就在一个瞬间,琴弦突然断了,三夫人气喘吁吁地停了下来,突然笑了起来,三夫人低声对蒋云琴道:“当年,我也有过一个做母亲的机会。”
蒋濡沫一震,垂下了头,从蒋云琴的角度,只能看到他晶莹的皮肤变得更加苍白了。
“琴儿,这些话原本我不打算对人说,可是现在看来,不说的话,一辈子也不会有人知道的。你知道我为什么帮你,因为我恨大夫人,可我为什么恨她,你一定不知道吧。大夫人为人表面仁慈大度,骨子里却专横跋扈,一向不被老夫人喜欢,当年大伯曾经外放过一段时日,二房又是庶出,那时候尚书府是交给我当家的,后来大伯回到京都,升任尚书,我便主动交出了掌家的权力,谁知大夫人竟以为我故作姿态,竟然动了手脚害得我小产,这辈子都不能有自己的孩子,三爷原本体弱,又心地善良,知道这件事情以后始终耿耿于怀,却因顾忌大伯,不忍心怪责他们,最后郁郁而终,你说我是不是应该恨她?”三夫人望着她身边的蒋云琴,突然莫名地笑起来,此刻她心怀痛苦,还是追悔当年的过于轻信,或者是心中的恨意至今未消?谁也说不清。也许连她自己也说不清。

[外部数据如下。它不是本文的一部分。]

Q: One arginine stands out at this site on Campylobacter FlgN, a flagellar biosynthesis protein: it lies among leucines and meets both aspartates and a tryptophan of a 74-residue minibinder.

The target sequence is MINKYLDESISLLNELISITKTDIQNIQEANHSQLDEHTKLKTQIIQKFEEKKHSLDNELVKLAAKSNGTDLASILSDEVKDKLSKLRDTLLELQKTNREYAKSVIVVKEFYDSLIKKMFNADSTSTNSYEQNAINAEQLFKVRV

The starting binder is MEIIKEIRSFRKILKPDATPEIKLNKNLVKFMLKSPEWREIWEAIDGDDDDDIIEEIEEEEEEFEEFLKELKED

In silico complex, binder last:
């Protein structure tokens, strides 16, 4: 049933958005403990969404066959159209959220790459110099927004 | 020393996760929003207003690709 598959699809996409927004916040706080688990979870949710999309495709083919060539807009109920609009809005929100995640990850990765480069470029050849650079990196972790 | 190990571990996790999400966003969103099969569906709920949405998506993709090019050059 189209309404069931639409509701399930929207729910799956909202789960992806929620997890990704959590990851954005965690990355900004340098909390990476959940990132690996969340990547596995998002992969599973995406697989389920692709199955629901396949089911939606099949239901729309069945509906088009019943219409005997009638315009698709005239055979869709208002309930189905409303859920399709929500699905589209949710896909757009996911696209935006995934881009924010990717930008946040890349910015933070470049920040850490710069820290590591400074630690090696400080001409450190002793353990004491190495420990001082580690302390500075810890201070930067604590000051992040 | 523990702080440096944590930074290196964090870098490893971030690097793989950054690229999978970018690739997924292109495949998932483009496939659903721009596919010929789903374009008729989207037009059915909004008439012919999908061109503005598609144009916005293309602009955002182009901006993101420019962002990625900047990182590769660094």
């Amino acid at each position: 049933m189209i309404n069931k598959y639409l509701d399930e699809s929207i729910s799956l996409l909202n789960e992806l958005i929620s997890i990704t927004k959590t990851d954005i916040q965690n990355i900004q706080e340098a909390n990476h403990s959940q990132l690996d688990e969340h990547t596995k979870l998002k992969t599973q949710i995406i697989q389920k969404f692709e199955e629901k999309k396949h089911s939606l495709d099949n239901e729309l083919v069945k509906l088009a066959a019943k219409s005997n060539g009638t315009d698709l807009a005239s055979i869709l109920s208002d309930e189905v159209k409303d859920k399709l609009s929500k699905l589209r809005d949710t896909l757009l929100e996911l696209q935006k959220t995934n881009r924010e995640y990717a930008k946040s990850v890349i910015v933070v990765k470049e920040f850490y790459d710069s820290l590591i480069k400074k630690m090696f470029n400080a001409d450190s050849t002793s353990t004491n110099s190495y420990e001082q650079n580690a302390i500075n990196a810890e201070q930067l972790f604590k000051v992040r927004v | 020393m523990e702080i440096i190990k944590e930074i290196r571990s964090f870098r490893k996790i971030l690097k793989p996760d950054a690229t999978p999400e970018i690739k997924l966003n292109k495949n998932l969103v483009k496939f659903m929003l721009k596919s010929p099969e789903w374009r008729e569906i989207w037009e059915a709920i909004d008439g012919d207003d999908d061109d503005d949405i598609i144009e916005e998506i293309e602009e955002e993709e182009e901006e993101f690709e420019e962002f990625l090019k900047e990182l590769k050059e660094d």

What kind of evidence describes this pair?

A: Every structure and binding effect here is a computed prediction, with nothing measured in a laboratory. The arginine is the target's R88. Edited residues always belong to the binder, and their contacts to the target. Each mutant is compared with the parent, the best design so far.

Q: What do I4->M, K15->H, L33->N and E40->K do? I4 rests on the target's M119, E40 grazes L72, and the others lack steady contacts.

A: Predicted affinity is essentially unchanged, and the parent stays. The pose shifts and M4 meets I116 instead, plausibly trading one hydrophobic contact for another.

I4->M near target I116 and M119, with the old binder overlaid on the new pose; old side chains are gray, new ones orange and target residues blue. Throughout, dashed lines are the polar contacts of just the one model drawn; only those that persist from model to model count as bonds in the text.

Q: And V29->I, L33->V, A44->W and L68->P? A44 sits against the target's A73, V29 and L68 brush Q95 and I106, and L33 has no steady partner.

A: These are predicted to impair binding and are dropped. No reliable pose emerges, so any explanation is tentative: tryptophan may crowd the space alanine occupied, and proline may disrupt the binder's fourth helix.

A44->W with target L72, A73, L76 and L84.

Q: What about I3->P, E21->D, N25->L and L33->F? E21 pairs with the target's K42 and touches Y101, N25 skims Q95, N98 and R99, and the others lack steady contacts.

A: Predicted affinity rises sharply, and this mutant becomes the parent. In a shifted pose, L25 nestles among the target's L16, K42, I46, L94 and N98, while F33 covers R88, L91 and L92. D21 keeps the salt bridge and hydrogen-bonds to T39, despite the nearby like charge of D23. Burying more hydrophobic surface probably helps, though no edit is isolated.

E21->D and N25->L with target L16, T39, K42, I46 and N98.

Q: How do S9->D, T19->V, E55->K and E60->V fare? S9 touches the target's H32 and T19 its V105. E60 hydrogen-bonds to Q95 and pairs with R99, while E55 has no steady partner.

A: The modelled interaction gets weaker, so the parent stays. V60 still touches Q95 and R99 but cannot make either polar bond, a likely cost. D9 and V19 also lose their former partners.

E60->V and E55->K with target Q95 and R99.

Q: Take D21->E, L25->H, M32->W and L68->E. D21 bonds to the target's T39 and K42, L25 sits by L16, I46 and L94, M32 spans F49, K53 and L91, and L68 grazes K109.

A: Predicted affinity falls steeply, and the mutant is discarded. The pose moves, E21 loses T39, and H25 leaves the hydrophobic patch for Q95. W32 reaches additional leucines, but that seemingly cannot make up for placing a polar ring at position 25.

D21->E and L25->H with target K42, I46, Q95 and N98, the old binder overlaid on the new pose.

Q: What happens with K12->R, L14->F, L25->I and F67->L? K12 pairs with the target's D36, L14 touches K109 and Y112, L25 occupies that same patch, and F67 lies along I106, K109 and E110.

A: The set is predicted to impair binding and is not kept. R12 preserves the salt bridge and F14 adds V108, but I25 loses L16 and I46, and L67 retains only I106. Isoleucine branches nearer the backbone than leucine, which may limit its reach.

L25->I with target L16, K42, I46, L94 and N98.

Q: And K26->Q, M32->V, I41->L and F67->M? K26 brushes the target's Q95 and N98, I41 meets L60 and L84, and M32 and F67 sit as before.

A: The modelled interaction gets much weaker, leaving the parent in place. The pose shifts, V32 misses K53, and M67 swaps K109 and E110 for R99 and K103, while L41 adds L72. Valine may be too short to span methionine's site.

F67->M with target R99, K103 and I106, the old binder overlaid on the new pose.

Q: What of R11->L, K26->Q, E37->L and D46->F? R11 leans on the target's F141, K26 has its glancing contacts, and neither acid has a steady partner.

蒋云琴看着,心中不由得替她难过。三夫人想要让位,对方却不肯相信,非要自己夺走才放心。常人或许难以理解,但蒋云琴却明白,大夫人这个人,是不能容许任何人任何事超出她的掌控的。
三夫人笑着笑着,突然一口痰堵在她喉咙里,禁不住咳起来,蒋云琴慌忙替她轻轻拍着后背,蒋濡沫也紧张地走过来。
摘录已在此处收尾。